I’ve been following this on java-dev@lists.apple.com. The release of
1.6 is for OS X 10.5 and Intel 64-bit only. So far as I know, Apple
has said nothing about releasing it for older versions of OS X or
other architectures, which makes it useless for us.
(An aside: This hits rights on the nose my ever-growing dislike for
closed-source software, as it puts us at the mercy of a third party…
If this was all an open-source effort, there would have had hordes of
volunteers and we would have had Java 1.6 on the Mac, on all
architectures, years ago. I can’t blame Apple completely for this, as
they would have needed Sun to have opened all of the JDK by then, but
that just means that Sun should also have done that a decade ago,
rather than, what, a year ago?)
Does it not run with Java 1.5? I did a quick Google search and found some notes that suggest that Java 1.6 is not going to work until the JOGL libraries are recompiled. I don’t see any reason why Java 1.5 wouldn’t work though.
On May 7, 2008, at 11:10 AM, Michael Kiefte wrote:
I suspect something isn’t compiled for the 1.5 version. Trying to
load in Java 1.5, I get a bad class version error, which goes away
when I use Java 1.6:
Exception in thread “main” java.lang.UnsupportedClassVersionError: Bad
version number in .class file
at java.lang.ClassLoader.defineClass1(Native Method)
at java.lang.ClassLoader.defineClass(ClassLoader.java:675)
at java.security.SecureClassLoader.defineClass(SecureClassLoader.java:
124)
at java.net.URLClassLoader.defineClass(URLClassLoader.java:260)
at java.net.URLClassLoader.access$100(URLClassLoader.java:56)
at java.net.URLClassLoader$1.run(URLClassLoader.java:195)

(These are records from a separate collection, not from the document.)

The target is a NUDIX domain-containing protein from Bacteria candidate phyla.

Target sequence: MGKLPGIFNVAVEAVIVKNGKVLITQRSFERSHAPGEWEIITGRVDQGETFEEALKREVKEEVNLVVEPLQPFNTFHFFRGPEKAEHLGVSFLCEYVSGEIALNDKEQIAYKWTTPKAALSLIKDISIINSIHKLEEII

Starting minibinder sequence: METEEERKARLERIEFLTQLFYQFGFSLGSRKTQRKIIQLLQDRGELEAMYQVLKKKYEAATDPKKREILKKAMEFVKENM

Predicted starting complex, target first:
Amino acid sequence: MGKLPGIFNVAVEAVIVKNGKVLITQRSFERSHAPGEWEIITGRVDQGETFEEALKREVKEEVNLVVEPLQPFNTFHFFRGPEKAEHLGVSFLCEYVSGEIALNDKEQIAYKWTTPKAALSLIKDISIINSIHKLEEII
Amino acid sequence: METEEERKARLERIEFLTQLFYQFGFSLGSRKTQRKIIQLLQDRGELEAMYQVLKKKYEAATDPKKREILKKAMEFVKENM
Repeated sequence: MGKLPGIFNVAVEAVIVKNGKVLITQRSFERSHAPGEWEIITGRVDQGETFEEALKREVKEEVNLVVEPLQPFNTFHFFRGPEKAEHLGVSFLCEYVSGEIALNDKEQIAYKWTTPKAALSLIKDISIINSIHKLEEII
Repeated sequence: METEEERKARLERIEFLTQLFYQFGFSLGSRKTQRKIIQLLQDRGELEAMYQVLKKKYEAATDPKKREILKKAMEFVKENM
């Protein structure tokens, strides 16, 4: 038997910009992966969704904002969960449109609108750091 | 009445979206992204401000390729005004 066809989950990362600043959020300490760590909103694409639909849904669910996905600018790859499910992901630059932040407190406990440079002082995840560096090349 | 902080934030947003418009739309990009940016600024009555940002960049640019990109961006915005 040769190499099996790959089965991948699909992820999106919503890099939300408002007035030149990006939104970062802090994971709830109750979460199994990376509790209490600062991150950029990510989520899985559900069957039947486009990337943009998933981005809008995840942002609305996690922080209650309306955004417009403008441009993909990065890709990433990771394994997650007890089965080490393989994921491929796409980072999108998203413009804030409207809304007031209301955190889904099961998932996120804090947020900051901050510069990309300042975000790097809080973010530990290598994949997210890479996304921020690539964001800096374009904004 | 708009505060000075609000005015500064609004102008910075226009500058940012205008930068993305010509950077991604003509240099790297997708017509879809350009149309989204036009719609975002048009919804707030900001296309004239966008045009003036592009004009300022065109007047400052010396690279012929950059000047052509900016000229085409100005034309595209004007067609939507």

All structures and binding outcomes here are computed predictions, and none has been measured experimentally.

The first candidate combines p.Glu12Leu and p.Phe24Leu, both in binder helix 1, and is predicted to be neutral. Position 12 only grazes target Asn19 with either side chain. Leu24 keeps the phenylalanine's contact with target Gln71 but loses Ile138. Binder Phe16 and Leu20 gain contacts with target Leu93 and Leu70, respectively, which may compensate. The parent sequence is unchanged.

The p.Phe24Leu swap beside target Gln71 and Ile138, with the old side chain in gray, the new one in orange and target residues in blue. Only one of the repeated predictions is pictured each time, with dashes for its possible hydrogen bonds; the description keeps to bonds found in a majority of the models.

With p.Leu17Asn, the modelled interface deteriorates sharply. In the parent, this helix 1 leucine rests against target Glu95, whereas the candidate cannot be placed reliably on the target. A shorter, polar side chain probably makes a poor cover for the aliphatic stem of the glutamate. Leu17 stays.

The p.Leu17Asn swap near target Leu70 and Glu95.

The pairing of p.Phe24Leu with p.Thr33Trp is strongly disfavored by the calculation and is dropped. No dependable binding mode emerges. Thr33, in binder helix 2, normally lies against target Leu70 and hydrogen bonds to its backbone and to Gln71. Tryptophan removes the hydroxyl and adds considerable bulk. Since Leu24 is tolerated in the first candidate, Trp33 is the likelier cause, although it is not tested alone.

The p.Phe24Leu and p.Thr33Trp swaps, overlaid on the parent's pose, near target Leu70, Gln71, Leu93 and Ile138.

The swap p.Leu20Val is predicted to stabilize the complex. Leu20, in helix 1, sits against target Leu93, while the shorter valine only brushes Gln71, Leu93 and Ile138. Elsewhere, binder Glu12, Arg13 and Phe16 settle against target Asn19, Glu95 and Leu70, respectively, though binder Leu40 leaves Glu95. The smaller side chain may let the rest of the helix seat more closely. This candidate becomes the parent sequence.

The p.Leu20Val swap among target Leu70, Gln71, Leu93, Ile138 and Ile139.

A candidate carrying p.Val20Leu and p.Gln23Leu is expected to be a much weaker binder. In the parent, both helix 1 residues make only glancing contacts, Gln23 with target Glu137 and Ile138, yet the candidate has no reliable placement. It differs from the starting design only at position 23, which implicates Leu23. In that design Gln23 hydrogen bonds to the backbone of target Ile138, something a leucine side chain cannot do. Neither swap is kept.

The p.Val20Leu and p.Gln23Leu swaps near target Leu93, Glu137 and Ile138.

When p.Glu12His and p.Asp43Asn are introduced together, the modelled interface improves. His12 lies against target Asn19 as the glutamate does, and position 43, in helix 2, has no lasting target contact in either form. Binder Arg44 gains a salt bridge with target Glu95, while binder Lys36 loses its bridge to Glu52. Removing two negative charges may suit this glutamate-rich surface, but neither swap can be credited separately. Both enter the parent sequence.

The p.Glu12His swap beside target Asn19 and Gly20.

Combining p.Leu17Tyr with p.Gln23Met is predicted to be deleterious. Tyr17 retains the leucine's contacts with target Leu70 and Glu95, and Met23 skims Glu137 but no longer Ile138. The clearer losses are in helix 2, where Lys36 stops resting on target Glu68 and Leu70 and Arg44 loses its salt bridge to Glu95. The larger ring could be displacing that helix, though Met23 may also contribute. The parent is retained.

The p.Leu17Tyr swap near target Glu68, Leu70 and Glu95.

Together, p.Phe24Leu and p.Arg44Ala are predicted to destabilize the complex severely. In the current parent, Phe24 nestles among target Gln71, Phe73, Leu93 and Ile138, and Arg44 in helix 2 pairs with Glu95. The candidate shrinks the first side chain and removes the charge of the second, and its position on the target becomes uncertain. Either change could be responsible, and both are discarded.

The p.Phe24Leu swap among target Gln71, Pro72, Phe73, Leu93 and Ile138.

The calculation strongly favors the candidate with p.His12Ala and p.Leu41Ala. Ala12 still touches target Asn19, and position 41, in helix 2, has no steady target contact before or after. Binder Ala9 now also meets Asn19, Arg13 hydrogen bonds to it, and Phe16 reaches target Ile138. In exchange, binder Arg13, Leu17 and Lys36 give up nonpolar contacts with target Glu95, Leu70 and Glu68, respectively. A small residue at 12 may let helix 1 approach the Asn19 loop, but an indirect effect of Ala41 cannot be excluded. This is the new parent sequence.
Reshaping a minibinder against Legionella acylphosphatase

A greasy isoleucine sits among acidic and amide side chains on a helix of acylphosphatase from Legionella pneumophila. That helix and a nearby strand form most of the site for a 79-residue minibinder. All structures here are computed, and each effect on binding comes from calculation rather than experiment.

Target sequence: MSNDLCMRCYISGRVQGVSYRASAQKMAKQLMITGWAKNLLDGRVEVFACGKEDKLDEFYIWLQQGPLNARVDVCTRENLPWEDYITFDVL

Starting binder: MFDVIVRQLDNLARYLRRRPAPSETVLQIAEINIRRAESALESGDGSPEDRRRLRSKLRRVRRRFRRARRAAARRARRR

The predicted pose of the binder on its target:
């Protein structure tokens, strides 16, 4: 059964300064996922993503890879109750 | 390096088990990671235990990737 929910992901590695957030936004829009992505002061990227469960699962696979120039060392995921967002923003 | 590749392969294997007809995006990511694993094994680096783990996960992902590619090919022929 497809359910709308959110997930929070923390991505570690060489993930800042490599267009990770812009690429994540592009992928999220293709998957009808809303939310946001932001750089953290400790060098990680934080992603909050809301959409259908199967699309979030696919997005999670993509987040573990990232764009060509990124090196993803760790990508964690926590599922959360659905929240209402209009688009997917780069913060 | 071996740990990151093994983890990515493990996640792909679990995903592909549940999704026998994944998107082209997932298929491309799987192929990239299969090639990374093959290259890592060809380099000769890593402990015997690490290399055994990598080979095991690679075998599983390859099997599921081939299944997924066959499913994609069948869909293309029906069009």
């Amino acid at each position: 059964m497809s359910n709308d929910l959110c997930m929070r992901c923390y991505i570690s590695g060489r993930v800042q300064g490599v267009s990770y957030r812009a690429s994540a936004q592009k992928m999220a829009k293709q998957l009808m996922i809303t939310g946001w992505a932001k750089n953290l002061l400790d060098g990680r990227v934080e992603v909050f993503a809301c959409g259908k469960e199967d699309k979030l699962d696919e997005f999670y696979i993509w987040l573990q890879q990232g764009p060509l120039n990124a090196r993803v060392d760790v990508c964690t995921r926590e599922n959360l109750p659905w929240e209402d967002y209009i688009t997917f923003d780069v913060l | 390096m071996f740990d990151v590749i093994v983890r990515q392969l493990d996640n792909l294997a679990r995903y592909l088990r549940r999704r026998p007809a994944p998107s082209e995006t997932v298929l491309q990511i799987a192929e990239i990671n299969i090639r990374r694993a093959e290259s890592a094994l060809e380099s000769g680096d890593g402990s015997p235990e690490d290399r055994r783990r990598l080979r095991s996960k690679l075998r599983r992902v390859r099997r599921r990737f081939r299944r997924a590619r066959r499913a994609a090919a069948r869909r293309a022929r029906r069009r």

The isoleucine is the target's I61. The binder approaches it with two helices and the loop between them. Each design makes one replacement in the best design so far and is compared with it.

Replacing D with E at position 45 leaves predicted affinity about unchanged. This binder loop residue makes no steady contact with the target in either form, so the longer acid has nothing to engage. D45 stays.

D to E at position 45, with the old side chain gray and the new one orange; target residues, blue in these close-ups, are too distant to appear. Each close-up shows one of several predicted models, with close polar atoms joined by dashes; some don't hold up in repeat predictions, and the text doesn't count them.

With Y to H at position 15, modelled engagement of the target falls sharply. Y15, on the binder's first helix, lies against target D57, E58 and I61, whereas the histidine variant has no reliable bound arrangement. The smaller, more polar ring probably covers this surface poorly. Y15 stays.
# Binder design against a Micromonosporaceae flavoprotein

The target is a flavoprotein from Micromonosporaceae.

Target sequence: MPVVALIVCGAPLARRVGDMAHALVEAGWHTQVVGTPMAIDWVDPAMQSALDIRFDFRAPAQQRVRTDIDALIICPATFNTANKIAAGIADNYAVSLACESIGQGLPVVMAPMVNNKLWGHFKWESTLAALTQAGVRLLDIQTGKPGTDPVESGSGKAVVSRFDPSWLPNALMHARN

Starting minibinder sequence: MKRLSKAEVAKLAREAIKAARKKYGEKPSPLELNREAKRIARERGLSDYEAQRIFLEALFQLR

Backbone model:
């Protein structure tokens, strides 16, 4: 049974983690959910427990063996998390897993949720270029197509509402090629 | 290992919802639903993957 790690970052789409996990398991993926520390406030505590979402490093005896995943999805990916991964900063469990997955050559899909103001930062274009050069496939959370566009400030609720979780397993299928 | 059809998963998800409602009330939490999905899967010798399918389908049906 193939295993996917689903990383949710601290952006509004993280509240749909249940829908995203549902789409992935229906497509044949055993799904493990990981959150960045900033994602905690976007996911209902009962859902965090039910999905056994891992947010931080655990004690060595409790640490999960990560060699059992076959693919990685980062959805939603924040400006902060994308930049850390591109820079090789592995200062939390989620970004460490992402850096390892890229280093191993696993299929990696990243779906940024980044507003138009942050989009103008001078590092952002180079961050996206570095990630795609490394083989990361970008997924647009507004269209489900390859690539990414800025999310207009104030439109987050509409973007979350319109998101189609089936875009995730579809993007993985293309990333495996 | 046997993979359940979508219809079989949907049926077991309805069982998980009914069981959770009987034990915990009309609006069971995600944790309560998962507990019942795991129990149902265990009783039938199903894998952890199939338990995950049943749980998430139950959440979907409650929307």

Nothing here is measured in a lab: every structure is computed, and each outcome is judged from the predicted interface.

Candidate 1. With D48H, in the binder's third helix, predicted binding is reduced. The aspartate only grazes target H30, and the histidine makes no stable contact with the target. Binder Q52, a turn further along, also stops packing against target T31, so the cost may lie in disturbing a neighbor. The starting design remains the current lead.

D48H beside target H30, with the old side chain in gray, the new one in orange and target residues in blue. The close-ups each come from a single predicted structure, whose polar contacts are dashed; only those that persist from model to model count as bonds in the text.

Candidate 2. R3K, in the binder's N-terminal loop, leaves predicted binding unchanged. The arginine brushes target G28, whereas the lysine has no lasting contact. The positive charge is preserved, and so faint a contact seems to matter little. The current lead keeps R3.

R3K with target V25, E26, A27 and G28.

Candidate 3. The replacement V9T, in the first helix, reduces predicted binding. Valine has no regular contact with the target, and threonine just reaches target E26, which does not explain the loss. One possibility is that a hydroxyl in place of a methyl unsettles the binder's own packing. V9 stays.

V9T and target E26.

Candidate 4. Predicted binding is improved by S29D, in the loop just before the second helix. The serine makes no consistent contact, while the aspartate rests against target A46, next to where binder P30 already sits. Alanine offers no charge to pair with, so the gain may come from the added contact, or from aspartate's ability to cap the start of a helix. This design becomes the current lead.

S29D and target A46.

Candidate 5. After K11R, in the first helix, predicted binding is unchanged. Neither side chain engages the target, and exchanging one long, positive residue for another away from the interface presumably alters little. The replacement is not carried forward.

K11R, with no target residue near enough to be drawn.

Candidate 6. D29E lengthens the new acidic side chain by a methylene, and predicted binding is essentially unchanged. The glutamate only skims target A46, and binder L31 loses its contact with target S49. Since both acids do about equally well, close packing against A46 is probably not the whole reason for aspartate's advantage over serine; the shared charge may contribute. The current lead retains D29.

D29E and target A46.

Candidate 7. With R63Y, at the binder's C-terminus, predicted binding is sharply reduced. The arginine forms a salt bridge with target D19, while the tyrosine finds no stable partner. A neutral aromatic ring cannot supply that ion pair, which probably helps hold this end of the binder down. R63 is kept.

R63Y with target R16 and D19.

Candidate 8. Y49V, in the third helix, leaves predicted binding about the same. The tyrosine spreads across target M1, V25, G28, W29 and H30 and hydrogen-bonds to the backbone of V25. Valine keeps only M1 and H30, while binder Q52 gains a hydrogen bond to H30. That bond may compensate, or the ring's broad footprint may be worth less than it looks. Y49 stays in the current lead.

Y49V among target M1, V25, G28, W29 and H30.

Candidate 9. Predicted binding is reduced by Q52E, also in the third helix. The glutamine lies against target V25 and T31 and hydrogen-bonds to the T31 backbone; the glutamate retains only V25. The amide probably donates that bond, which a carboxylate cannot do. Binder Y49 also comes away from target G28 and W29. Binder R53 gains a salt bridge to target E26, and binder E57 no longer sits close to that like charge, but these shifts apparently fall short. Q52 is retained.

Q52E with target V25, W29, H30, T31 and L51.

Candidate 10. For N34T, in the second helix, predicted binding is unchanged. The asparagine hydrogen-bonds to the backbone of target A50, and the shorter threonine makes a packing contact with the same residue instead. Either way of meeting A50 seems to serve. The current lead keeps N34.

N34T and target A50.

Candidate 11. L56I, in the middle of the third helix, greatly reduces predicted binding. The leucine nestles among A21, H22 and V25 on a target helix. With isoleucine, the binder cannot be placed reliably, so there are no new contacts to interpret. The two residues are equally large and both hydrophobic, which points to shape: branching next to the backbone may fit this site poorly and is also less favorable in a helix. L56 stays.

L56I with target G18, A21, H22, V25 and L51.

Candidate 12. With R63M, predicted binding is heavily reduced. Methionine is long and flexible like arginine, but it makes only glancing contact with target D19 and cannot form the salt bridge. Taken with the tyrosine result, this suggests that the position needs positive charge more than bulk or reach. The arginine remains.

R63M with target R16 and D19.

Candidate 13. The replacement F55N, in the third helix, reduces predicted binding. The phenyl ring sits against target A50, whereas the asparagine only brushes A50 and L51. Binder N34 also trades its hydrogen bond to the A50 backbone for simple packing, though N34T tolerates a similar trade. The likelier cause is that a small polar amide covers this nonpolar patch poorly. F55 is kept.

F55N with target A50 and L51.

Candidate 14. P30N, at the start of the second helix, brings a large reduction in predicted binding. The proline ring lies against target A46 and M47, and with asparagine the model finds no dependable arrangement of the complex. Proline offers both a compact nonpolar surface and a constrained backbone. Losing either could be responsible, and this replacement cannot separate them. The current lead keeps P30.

at java.security.AccessController.doPrivileged(Native Method)
at java.net.URLClassLoader.findClass(URLClassLoader.java:188)
at java.lang.ClassLoader.loadClass(ClassLoader.java:316)
at sun.misc.Launcher$AppClassLoader.loadClass(Launcher.java:280)
at java.lang.ClassLoader.loadClass(ClassLoader.java:251)
at java.lang.ClassLoader.loadClassInternal(ClassLoader.java:374)
Well this worked for me at work on Win XP 32, but none of the demos will run for me here at home – Win XP 64.
Bat file pops up a command prompt box real fast then disappears and that all that happens
Java was 1.6.0_05 on each machine – possible configuration problem?